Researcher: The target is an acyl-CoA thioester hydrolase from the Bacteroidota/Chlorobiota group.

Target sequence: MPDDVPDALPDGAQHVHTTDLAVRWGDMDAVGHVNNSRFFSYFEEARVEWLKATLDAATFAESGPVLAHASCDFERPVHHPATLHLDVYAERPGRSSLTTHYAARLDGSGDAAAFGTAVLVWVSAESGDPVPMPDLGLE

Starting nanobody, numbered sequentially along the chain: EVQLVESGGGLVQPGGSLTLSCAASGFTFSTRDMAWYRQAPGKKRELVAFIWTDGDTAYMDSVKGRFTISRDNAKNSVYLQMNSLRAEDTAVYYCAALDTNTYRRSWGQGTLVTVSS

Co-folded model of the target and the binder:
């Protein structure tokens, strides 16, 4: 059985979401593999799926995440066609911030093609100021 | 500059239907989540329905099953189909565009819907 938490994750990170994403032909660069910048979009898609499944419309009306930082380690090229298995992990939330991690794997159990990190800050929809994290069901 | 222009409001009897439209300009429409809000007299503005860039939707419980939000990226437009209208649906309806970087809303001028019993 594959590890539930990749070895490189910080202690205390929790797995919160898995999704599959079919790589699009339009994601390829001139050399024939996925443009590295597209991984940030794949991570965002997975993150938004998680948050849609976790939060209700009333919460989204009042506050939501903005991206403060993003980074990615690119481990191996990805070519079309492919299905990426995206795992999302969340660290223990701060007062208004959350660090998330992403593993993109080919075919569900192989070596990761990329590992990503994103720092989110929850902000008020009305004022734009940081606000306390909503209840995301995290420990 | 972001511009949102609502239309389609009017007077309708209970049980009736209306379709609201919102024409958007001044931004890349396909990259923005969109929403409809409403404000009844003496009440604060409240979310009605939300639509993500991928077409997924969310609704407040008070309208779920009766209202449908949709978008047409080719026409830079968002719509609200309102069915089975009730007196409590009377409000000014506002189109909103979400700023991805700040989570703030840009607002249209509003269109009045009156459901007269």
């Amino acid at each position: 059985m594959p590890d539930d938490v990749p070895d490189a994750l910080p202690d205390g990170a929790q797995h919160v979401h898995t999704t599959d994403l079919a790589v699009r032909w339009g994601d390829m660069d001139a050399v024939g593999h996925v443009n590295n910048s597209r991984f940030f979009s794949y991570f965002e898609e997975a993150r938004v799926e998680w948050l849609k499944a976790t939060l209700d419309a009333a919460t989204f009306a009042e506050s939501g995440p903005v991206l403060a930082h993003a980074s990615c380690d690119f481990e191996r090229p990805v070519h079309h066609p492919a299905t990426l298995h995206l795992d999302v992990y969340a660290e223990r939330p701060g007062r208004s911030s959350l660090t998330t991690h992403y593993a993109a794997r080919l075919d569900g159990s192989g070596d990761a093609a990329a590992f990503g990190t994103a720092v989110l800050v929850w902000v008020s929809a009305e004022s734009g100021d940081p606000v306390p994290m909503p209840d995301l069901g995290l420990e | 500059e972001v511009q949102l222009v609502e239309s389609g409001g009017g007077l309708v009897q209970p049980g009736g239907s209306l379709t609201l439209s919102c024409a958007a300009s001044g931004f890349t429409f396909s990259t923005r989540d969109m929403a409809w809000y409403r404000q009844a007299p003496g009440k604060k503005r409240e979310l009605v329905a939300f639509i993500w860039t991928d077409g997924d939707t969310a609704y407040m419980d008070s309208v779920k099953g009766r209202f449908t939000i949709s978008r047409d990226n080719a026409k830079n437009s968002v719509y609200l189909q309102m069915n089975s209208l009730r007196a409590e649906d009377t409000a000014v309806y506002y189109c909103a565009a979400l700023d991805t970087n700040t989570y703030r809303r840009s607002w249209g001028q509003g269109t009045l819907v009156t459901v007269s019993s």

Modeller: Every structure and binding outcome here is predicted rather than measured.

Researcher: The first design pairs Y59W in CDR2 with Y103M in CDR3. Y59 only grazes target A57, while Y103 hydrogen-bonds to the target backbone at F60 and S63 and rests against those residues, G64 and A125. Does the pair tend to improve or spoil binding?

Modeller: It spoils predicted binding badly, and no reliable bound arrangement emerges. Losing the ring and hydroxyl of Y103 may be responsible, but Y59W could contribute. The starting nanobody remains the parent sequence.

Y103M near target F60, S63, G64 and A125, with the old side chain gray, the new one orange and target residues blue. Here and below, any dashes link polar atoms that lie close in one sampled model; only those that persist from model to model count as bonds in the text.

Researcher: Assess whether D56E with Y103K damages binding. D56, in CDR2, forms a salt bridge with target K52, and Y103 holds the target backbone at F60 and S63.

┄┄┄┄┄┄

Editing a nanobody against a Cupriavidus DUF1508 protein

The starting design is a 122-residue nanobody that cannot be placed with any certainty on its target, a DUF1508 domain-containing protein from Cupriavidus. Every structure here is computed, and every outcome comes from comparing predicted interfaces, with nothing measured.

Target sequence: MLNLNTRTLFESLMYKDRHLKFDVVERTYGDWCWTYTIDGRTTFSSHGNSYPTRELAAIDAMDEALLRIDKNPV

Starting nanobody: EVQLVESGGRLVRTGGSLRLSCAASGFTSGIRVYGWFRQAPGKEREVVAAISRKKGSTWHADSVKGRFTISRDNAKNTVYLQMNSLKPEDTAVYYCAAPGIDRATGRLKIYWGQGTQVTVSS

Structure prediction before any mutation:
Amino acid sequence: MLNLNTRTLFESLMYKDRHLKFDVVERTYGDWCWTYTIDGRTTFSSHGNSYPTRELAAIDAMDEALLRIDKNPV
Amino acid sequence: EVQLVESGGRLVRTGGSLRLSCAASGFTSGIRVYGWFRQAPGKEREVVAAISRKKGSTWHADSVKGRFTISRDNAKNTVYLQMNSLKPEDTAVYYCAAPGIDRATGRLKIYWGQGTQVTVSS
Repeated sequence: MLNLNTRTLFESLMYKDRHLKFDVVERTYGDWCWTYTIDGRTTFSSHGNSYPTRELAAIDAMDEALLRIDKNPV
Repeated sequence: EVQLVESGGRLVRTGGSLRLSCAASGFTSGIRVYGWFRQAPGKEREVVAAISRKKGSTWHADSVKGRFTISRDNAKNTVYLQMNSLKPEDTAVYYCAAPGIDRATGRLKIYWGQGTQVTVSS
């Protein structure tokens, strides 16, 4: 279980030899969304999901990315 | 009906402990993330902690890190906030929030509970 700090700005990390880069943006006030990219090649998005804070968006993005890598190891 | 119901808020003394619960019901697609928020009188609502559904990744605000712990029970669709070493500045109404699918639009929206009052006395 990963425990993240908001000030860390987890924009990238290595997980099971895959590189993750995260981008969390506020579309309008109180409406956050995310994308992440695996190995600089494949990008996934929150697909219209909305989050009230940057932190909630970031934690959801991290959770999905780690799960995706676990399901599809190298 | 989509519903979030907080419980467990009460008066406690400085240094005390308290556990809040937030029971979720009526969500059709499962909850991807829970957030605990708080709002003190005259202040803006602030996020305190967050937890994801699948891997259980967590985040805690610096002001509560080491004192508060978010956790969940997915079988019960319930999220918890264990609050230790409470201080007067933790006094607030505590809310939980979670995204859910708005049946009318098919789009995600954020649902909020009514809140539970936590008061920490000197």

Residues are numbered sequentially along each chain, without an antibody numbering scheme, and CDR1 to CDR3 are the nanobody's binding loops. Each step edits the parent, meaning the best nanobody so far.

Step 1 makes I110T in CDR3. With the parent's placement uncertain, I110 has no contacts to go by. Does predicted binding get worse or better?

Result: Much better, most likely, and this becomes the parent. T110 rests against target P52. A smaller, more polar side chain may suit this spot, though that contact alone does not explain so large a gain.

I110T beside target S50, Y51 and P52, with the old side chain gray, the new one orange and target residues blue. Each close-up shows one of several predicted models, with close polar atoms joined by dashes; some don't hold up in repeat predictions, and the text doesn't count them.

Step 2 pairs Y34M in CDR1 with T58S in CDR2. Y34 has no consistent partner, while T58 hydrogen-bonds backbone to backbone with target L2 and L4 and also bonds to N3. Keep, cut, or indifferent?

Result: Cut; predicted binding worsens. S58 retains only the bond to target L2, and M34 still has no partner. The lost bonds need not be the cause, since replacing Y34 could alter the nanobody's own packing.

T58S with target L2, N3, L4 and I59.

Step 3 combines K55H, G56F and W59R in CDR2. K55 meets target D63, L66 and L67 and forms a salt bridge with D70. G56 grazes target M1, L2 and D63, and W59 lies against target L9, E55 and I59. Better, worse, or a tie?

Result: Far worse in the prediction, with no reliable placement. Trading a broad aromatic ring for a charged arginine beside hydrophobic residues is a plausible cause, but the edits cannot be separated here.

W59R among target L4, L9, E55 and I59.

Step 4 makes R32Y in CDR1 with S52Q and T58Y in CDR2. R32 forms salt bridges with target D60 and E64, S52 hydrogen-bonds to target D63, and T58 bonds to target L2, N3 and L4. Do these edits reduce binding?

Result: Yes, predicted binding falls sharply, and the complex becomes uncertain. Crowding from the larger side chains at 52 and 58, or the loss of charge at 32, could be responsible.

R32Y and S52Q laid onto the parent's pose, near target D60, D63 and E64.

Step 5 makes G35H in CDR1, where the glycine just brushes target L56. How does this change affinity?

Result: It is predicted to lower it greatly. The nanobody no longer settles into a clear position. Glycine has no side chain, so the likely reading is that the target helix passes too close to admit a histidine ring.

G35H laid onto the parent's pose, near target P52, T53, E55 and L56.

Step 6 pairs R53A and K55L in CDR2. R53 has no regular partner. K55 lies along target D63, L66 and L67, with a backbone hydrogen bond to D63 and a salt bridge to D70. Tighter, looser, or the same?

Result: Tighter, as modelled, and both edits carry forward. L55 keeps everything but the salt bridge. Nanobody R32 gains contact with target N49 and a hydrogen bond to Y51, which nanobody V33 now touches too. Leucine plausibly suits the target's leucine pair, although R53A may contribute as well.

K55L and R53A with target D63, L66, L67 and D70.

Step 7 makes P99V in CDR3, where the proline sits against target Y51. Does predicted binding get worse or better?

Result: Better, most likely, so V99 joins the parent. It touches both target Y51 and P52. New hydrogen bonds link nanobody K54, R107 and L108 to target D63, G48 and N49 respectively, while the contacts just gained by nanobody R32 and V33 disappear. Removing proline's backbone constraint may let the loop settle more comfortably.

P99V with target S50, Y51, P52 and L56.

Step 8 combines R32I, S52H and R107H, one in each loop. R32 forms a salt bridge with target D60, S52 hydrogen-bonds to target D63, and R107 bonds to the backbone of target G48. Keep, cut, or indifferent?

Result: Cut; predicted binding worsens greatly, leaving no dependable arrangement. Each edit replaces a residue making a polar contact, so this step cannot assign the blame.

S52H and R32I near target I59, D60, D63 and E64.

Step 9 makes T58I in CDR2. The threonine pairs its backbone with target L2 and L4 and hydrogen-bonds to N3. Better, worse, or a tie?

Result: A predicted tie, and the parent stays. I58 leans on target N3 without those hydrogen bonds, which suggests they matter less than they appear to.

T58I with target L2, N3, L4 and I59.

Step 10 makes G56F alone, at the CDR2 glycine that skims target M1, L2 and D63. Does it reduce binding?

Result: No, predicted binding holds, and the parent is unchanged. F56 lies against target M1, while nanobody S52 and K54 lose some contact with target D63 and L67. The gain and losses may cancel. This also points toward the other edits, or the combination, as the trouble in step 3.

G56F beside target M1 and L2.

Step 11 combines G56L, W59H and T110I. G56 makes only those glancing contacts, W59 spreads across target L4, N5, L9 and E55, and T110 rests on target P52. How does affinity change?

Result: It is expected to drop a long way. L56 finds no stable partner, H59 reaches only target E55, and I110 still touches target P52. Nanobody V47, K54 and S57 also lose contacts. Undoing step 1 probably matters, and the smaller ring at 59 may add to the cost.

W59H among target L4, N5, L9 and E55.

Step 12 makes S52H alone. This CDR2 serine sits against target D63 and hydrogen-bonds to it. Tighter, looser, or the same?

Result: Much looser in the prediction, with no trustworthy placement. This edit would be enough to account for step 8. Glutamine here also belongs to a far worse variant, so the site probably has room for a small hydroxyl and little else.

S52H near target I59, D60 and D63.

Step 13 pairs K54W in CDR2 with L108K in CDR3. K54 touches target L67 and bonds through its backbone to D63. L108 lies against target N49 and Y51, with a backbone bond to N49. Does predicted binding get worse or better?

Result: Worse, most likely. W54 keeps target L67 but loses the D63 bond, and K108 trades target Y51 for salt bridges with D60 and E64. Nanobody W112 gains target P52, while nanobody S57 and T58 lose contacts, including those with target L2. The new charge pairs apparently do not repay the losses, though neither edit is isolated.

┄┄┄┄┄┄

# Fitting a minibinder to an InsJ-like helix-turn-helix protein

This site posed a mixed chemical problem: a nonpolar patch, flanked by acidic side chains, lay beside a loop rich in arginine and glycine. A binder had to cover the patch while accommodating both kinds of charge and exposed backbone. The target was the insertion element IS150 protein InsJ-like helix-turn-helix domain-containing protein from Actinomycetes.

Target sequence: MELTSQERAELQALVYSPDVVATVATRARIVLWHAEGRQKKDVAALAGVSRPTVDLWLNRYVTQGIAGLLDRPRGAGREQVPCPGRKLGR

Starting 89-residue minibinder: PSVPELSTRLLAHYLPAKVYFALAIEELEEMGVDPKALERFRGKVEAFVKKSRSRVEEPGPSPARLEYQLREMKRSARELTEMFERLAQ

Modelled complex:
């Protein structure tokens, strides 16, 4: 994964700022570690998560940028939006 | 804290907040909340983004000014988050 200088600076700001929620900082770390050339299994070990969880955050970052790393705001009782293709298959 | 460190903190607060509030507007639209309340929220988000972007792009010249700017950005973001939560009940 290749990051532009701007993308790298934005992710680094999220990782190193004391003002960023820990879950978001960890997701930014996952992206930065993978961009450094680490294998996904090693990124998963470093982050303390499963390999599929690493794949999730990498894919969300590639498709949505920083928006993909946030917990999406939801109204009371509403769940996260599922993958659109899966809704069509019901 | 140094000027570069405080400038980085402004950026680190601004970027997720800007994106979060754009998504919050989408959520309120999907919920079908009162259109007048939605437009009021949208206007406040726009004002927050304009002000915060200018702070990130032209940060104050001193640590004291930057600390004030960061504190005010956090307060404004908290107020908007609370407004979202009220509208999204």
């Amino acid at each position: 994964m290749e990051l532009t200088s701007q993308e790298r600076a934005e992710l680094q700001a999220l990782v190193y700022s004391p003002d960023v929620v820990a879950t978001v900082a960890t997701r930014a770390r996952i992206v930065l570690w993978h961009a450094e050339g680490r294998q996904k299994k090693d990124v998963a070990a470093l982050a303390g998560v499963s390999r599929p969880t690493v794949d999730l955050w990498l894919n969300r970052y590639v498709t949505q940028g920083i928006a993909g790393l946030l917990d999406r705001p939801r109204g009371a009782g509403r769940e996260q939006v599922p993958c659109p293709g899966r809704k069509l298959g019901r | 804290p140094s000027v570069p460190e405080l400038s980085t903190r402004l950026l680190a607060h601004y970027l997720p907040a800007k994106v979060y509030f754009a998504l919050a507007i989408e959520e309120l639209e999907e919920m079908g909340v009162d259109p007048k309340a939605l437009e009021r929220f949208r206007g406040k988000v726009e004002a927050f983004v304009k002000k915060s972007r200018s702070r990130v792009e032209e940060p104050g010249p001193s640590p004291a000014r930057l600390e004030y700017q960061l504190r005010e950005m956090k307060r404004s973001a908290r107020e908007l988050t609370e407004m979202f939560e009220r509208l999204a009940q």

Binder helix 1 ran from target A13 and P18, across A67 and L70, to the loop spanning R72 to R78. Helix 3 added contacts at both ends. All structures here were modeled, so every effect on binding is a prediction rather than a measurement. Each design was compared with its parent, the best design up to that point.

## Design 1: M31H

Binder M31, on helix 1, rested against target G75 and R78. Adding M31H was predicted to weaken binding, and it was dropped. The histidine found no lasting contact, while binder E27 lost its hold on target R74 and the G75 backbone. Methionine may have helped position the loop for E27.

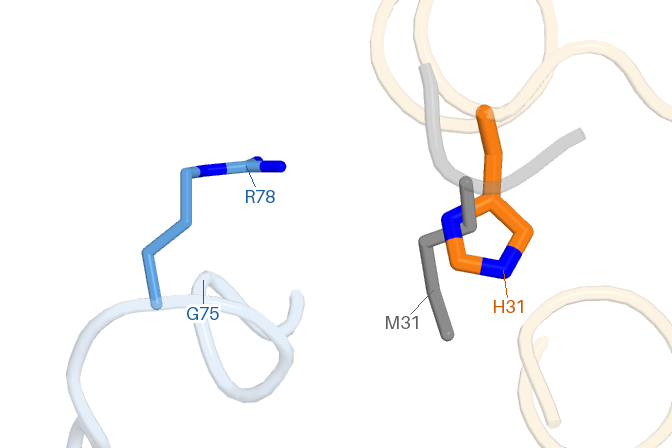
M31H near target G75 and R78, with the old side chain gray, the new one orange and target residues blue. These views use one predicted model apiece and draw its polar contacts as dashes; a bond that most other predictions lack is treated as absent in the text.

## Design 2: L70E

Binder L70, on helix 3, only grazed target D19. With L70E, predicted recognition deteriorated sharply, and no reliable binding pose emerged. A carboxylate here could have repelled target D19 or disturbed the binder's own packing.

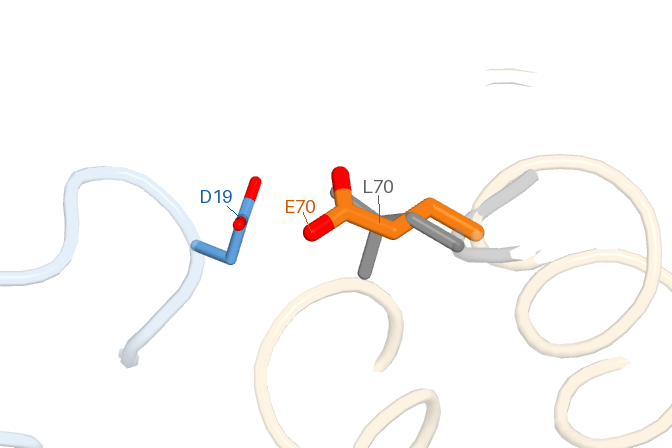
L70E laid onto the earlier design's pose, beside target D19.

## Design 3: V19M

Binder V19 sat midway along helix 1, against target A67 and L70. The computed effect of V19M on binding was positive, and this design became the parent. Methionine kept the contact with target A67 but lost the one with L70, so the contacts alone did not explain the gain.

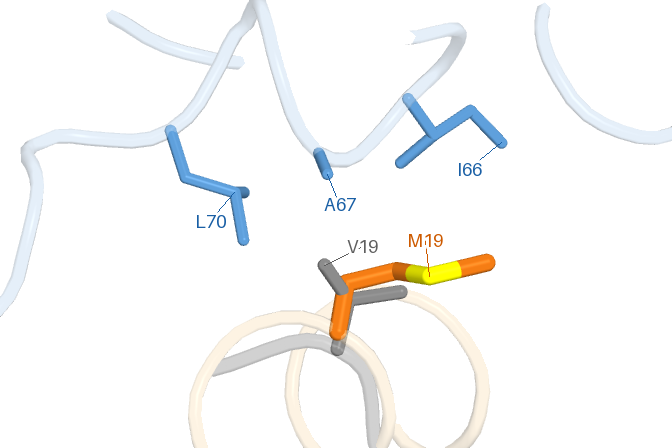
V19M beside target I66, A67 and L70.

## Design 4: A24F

┄┄┄┄┄┄

■ **Problem requirements**: The answer must be all the lines above that hold the word "dashes".

■ **Written answer**:
Y103M near target F60, S63, G64 and A125, with the old side chain gray, the new one orange and target residues blue. Here and below, any dashes link polar atoms that lie close in one sampled model; only those that persist from model to model count as bonds in the text.
I110T beside target S50, Y51 and P52, with the old side chain gray, the new one orange and target residues blue. Each close-up shows one of several predicted models, with close polar atoms joined by dashes; some don't hold up in repeat predictions, and the text doesn't count them.
M31H near target G75 and R78, with the old side chain gray, the new one orange and target residues blue. These views use one predicted model apiece and draw its polar contacts as dashes; a bond that most other predictions lack is treated as absent in the text.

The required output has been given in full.